A 1976 episode of The Muppet Show includes a skit in which the song is performed by the all-Muppet Gogolala Jubilee Jugband. Ray Stevens recorded a version for his 1987 album Crackin' Up. In the movie The Stupids, Stanley Stupid, portrayed by Tom Arnold, sings "I'm My Own Grandpa" while on a talk show about strange families. Willie Nelson performed the song on his 2001 album The Rainbow Connection. This song was also performed by Grandpa Jones, who sang it both at the Grand Ole Opry and on the TV show Hee Haw. It was also later recorded on the album Home is Where the Heart Is by David Grisman and on Michael Cooney's album of songs for children. Folk singer Steve Goodman included it in his live shows, and recorded it on his album Somebody Else's Troubles.
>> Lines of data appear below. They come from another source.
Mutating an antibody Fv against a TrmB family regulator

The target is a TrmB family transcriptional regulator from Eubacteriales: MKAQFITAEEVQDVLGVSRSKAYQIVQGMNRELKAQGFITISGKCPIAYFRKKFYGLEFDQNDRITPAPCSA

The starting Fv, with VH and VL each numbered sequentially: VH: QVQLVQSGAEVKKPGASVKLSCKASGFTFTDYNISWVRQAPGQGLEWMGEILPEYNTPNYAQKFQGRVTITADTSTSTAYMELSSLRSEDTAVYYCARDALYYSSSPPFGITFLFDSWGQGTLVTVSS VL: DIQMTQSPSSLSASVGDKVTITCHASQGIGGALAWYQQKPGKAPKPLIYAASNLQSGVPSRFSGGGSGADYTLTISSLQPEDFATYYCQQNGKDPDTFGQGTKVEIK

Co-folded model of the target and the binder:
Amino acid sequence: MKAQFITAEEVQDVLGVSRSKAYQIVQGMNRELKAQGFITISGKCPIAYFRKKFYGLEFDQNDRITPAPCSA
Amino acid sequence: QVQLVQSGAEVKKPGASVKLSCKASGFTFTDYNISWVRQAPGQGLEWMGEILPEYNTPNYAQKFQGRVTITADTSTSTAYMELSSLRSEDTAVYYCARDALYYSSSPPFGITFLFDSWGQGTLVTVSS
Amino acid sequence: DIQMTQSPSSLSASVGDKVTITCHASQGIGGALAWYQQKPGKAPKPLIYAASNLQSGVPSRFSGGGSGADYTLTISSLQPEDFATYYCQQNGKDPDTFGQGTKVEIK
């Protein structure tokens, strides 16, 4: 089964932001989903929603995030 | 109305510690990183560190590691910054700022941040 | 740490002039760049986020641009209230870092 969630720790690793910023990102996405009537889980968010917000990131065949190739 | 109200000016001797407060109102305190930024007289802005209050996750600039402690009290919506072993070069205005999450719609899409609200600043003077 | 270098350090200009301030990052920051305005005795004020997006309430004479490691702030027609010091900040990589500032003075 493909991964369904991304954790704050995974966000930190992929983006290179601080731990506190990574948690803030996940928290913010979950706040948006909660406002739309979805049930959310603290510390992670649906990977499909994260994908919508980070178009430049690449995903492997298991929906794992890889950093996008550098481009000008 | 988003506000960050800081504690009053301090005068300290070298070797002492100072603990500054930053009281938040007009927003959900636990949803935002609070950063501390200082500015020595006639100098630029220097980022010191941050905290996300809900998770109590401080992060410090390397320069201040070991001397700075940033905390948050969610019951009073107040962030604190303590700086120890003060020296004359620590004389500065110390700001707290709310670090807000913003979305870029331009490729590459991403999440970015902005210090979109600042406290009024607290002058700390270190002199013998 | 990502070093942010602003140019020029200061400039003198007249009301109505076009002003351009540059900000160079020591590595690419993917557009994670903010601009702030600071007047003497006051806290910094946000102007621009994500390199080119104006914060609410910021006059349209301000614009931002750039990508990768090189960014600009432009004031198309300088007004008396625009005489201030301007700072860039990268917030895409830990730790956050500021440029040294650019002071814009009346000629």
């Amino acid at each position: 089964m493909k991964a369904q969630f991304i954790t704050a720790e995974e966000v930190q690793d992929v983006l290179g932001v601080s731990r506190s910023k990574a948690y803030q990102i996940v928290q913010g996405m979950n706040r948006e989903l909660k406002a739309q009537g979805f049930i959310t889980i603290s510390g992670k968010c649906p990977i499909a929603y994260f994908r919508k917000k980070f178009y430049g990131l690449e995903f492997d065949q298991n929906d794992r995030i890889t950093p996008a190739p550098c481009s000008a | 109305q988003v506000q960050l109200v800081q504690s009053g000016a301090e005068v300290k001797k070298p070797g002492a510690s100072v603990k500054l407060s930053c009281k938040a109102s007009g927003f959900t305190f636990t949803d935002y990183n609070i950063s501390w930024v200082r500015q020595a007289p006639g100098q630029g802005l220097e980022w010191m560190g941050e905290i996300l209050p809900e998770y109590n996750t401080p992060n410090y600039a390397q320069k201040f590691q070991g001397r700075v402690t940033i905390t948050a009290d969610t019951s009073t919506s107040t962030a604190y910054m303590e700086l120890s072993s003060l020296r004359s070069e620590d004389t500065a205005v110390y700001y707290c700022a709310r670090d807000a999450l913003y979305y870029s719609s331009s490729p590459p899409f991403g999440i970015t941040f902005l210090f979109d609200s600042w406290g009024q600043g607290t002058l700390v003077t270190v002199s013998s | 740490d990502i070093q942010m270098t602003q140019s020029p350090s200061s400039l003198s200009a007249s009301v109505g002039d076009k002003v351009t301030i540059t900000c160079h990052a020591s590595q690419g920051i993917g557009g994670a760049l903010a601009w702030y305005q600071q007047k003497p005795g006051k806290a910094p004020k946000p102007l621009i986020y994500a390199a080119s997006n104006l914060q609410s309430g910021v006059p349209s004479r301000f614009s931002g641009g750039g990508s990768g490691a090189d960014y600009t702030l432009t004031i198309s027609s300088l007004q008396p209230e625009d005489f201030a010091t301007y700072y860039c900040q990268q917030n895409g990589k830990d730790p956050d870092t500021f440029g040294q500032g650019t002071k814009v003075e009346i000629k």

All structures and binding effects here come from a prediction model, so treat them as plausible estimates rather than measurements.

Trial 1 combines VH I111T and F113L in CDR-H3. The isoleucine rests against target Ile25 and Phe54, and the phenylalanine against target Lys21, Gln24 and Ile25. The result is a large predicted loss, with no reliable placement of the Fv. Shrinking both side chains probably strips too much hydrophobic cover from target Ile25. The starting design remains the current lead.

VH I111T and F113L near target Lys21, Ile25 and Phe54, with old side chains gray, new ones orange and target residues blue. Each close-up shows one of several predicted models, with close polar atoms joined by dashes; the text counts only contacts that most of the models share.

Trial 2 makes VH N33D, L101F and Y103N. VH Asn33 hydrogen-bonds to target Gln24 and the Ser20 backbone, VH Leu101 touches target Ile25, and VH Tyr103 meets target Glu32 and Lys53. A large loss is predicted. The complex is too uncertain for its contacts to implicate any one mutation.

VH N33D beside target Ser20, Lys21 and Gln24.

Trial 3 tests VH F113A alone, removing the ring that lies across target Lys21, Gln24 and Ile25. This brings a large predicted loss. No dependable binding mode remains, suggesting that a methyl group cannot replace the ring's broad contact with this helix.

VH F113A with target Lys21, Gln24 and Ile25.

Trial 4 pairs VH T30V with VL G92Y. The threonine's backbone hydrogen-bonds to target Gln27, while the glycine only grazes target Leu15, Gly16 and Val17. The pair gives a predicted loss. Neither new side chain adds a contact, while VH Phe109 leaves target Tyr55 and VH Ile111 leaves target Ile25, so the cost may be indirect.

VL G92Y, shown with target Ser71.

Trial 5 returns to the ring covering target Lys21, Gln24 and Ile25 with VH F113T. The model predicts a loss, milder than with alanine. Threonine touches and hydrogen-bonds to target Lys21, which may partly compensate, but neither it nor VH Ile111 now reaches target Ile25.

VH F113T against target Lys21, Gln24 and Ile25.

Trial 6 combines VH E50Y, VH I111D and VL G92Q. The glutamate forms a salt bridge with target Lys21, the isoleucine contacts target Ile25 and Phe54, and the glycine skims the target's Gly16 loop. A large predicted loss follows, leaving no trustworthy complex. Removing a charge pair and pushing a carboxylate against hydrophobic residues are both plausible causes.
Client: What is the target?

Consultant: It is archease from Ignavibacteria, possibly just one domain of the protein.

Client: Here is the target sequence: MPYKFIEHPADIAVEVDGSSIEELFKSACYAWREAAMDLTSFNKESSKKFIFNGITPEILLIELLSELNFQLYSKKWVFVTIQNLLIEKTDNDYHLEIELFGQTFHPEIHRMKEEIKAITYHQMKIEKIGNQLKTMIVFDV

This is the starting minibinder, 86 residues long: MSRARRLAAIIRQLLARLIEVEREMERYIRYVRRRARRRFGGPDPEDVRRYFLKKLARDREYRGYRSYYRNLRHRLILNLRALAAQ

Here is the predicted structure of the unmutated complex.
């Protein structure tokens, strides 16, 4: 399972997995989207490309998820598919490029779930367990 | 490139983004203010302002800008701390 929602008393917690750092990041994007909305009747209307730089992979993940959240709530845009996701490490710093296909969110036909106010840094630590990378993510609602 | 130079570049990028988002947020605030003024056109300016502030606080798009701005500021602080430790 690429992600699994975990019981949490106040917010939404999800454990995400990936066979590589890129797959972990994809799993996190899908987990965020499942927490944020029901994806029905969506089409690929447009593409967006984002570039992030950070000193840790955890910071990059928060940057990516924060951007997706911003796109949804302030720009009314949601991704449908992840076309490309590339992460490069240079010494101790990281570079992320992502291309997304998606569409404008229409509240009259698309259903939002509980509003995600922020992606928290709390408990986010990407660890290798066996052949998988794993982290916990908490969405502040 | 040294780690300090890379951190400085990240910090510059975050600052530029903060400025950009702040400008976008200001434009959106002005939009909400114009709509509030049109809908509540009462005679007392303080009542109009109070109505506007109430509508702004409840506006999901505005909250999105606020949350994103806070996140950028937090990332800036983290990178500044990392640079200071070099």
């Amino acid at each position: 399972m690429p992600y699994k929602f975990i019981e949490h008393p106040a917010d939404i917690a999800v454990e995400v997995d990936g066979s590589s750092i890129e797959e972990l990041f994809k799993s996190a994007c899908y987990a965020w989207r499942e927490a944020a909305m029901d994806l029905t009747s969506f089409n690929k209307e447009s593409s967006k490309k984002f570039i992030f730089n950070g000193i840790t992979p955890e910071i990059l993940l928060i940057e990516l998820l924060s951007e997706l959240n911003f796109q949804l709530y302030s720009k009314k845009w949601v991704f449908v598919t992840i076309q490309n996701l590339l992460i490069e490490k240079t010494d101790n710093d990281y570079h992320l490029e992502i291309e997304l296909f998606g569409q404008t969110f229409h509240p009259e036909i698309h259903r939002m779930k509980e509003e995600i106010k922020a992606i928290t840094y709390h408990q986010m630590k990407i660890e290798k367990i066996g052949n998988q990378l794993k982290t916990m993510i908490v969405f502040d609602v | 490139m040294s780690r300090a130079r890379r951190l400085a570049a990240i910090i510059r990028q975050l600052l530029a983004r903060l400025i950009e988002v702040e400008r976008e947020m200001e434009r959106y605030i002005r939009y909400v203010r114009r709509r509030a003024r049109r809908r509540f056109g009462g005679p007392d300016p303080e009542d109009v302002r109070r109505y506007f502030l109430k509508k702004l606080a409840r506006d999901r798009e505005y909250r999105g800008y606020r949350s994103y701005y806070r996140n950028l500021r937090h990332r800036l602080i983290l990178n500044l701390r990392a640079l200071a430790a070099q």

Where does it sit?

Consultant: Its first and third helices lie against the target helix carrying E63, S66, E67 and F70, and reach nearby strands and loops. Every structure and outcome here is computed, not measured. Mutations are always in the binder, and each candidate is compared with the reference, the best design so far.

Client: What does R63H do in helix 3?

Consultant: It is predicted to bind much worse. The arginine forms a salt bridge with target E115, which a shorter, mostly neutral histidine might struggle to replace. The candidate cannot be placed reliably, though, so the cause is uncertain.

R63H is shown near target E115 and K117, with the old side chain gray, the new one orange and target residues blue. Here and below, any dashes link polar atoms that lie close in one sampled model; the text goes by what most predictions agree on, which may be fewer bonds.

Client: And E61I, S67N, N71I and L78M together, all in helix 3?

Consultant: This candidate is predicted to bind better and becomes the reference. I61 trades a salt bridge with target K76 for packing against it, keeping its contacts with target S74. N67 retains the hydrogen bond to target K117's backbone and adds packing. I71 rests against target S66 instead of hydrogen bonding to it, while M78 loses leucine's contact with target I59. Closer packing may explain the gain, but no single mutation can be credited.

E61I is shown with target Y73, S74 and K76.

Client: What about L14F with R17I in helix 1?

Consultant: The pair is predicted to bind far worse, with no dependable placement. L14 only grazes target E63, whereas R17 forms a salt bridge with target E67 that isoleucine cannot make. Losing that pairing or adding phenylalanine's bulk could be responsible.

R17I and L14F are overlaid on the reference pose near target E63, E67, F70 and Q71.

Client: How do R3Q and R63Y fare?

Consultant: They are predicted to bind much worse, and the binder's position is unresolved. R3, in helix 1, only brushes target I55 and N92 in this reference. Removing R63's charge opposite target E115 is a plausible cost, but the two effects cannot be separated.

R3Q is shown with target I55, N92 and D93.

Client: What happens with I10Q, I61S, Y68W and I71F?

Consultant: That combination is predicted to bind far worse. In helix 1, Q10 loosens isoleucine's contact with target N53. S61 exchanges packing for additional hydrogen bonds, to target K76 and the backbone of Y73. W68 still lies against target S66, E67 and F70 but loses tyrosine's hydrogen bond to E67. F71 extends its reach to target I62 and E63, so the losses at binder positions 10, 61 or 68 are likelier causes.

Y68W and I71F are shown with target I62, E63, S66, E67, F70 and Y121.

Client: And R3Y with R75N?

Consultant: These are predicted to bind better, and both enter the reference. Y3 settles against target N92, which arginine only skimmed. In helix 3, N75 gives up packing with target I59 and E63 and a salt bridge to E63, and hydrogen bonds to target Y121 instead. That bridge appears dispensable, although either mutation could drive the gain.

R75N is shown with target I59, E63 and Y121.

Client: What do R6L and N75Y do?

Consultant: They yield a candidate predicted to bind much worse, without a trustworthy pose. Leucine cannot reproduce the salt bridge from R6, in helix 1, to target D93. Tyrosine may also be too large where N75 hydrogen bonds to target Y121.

Australian country musician Chad Morgan recorded a cover version in July 1981, which was released on Astor Records. Morgan also frequently performed the song live in concerts. In 1982, German country band Truck Stop published a German-language version titled "Mein Opa, das bin ich". In 1984, Norwegian folk singer Øystein Sunde published a Norwegian-language version titled "Jeg er min egen bestefar". Northern Irish comedic folk singer Anthony John Clarke frequently covers the song in his gigs and recorded it on his 2004 album Just Bring Yourself.

==Logic and reasoning==

Professor Philip Johnson-Laird used the song to illustrate issues in formal logic as contrasted with psychology of reasoning, noting that the transitive property of identity relationships expressed in natural language was highly sensitive to variations in grammar, while reasoning by models, such as the one constructed in the song, avoided this sensitivity.

The situation is included in a set of problems attributed to Alcuin of York, and also in the final story in Baital Pachisi; the question asks to describe the relationship of the children to each other. Alcuin's solution is that the children are simultaneously uncle and nephew to each other; he does not draw attention to the relationships of the other characters.